_Data for analysis_

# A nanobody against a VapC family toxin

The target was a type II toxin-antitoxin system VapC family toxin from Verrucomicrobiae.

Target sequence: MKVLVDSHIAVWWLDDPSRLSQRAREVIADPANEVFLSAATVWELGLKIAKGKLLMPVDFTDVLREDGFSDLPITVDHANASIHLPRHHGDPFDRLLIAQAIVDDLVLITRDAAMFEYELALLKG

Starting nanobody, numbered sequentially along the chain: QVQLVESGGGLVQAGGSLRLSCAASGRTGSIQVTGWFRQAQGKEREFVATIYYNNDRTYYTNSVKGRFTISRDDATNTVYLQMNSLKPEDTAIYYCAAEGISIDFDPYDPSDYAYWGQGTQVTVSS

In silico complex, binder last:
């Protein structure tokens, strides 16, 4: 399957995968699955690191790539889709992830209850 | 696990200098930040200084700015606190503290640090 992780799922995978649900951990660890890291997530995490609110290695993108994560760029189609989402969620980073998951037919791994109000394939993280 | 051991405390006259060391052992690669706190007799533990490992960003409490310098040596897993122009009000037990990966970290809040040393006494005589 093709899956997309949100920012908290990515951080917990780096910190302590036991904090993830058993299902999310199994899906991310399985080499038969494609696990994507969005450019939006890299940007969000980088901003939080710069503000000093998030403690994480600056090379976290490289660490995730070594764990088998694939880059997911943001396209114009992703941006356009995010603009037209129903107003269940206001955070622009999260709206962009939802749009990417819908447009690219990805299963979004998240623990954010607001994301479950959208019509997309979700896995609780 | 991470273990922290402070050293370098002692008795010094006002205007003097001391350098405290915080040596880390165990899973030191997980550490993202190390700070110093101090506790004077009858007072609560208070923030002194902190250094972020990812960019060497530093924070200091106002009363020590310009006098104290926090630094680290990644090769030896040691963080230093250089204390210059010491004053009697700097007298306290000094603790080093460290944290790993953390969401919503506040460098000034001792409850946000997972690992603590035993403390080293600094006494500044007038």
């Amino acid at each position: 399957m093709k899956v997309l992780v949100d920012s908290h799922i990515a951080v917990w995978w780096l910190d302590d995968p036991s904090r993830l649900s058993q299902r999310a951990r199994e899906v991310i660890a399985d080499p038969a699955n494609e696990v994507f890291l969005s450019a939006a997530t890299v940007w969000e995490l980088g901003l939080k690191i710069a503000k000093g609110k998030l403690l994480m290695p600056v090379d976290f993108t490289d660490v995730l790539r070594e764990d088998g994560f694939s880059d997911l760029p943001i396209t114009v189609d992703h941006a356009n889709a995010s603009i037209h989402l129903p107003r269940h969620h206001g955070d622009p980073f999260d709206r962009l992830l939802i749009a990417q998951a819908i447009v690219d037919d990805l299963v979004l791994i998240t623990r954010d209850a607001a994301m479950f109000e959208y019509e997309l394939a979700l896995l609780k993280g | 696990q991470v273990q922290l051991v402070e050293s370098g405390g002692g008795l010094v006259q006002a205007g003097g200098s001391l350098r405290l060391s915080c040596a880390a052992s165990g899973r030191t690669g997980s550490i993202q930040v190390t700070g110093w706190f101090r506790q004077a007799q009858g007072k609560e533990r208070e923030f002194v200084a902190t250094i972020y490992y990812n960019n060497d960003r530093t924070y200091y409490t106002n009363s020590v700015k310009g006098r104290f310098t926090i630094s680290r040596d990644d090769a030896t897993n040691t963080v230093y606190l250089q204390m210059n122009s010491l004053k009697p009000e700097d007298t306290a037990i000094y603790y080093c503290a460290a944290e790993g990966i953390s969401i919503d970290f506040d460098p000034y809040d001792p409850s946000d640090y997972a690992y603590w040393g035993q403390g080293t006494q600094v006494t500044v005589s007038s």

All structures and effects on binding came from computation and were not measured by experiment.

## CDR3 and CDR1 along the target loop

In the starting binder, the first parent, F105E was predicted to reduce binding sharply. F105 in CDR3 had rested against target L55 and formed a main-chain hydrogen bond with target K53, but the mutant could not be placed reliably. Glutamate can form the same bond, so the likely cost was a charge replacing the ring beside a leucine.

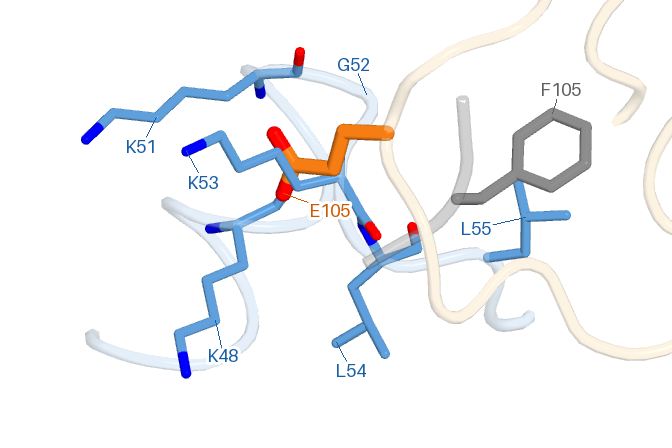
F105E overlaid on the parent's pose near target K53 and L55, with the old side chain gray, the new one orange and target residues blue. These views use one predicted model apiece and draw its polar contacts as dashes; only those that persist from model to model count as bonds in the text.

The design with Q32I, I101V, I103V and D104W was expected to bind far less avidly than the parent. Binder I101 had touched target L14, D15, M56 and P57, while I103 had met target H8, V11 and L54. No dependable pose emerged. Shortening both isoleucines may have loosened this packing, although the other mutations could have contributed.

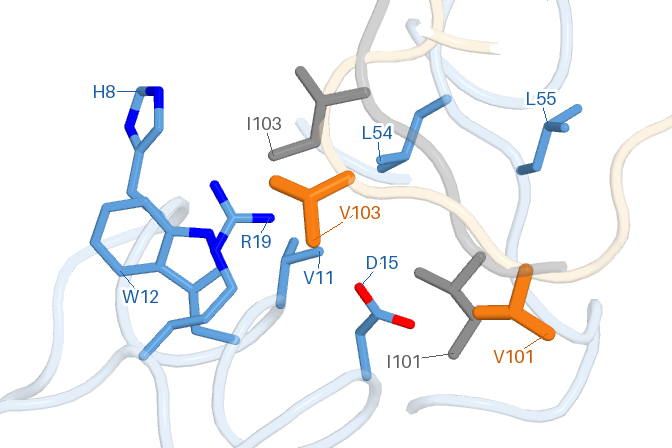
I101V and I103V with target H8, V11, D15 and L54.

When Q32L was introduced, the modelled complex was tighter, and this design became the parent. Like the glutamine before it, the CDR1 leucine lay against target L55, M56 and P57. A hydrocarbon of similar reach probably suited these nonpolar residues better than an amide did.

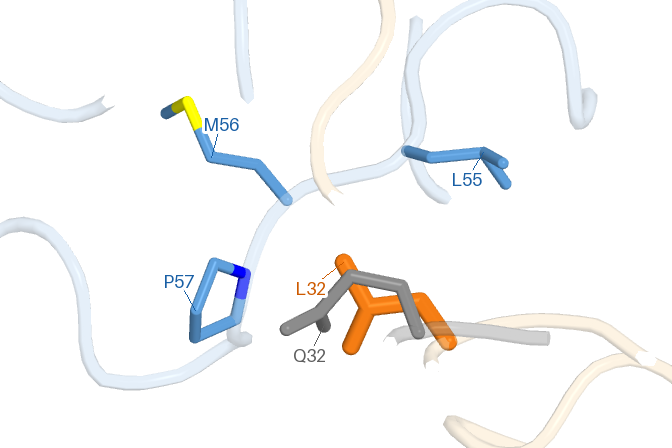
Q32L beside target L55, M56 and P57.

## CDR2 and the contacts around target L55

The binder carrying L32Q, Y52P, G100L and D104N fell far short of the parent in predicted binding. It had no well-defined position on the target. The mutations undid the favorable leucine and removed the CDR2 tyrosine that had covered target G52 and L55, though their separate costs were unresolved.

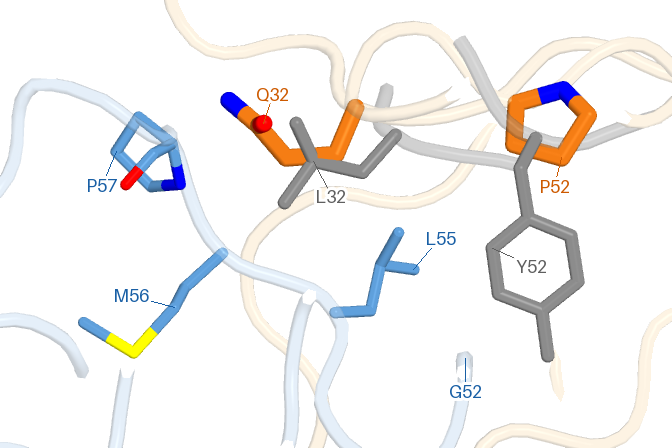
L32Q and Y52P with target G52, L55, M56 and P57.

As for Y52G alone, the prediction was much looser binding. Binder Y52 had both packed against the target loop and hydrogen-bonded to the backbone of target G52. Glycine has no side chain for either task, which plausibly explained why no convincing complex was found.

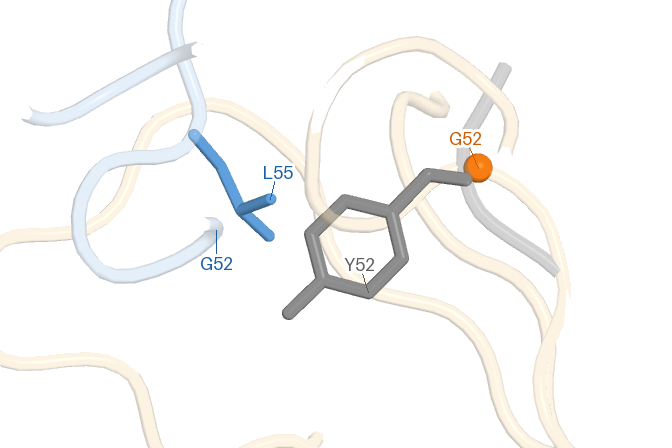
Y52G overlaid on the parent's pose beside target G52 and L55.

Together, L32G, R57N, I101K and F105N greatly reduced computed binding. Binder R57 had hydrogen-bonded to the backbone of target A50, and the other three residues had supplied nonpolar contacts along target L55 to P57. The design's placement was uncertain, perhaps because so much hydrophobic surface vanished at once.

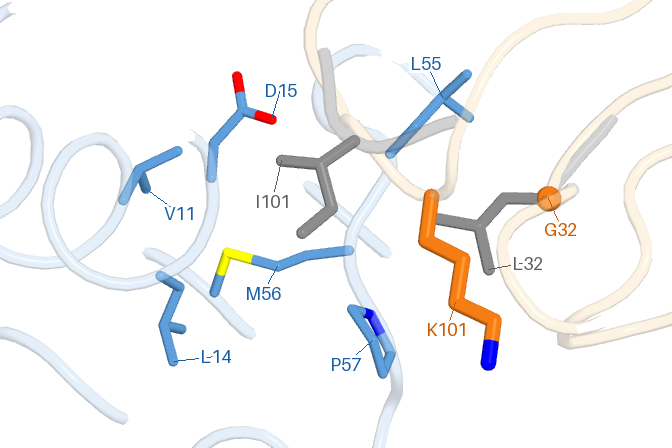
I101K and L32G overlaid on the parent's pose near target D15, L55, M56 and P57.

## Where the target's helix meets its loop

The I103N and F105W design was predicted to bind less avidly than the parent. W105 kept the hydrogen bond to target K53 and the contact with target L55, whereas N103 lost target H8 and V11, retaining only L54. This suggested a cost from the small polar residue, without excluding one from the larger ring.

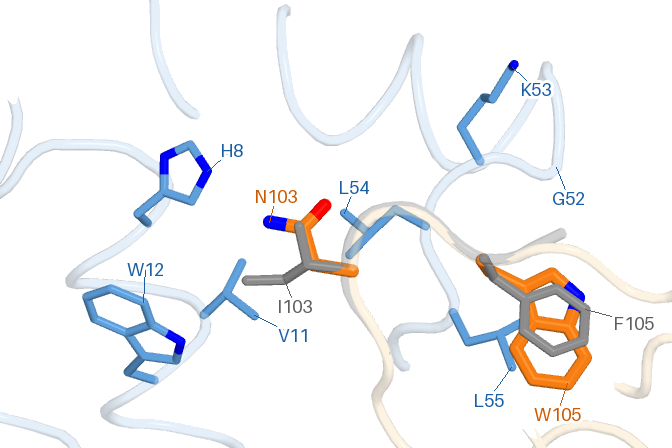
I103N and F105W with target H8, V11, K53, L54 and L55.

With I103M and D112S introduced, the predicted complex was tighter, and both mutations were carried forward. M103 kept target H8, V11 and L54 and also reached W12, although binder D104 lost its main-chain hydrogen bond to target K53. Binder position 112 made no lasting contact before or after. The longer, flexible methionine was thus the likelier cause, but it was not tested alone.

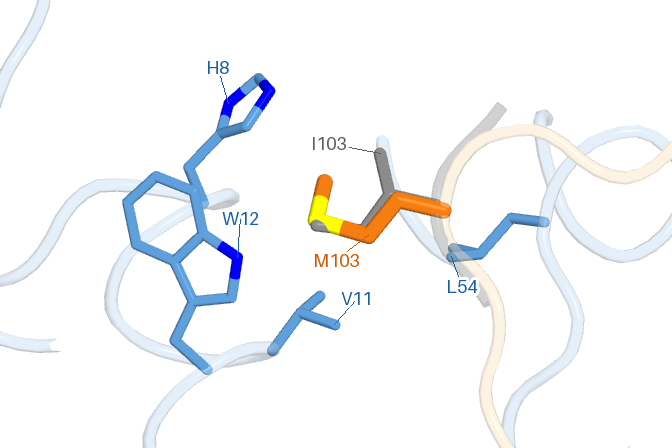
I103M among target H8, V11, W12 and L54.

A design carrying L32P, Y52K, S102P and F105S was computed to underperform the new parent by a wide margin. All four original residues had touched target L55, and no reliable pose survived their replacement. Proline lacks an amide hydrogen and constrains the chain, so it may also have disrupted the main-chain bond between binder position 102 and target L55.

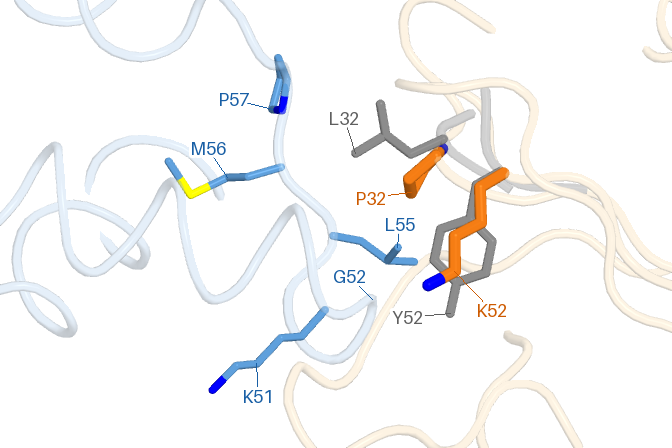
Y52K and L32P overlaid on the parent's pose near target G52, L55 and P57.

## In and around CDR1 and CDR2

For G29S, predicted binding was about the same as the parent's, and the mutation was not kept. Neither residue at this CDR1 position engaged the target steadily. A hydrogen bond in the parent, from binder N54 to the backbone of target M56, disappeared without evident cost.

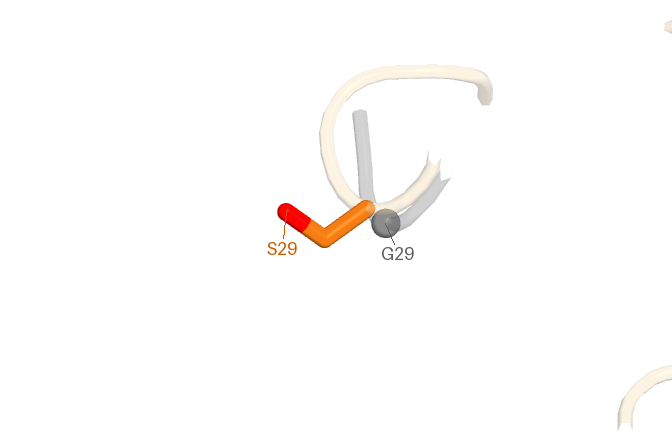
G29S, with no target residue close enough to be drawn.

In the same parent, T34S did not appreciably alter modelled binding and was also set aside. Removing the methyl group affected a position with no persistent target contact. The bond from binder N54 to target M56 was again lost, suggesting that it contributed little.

---

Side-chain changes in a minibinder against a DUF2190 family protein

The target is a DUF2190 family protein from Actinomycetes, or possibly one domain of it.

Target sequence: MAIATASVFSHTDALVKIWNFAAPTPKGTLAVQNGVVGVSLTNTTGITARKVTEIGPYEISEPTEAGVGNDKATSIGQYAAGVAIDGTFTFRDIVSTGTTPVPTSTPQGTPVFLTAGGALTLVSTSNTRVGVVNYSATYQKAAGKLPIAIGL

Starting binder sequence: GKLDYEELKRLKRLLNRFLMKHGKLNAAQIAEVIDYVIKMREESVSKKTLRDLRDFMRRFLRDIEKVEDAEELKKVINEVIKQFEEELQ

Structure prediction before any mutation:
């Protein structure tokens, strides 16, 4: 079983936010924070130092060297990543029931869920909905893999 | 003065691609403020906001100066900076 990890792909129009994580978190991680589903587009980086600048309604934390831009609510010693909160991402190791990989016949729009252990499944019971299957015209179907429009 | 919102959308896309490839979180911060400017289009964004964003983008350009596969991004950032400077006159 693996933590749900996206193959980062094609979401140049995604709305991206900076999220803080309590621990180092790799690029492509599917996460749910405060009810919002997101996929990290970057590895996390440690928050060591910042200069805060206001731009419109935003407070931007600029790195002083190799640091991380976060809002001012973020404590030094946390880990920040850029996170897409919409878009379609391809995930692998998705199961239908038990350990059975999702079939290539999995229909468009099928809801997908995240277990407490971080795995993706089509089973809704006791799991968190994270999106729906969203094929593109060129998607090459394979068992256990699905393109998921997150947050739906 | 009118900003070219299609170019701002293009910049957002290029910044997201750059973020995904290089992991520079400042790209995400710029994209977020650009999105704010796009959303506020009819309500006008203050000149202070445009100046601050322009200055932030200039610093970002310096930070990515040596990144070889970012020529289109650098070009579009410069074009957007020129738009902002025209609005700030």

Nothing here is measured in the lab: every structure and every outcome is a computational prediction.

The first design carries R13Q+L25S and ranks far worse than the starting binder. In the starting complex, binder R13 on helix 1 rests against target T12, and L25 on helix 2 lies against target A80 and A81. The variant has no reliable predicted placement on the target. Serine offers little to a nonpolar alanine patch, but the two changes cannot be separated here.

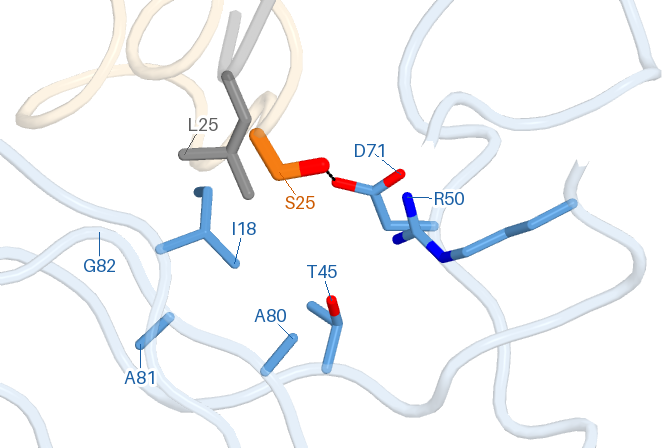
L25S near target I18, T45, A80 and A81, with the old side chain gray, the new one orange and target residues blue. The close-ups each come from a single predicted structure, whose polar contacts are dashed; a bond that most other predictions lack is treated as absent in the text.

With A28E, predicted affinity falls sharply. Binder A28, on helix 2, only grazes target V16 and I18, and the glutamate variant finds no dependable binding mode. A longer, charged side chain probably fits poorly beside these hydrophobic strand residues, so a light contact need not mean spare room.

_Problem_
Give only a number, namely how many lines in the entries above hold the word "close".

_Output_
2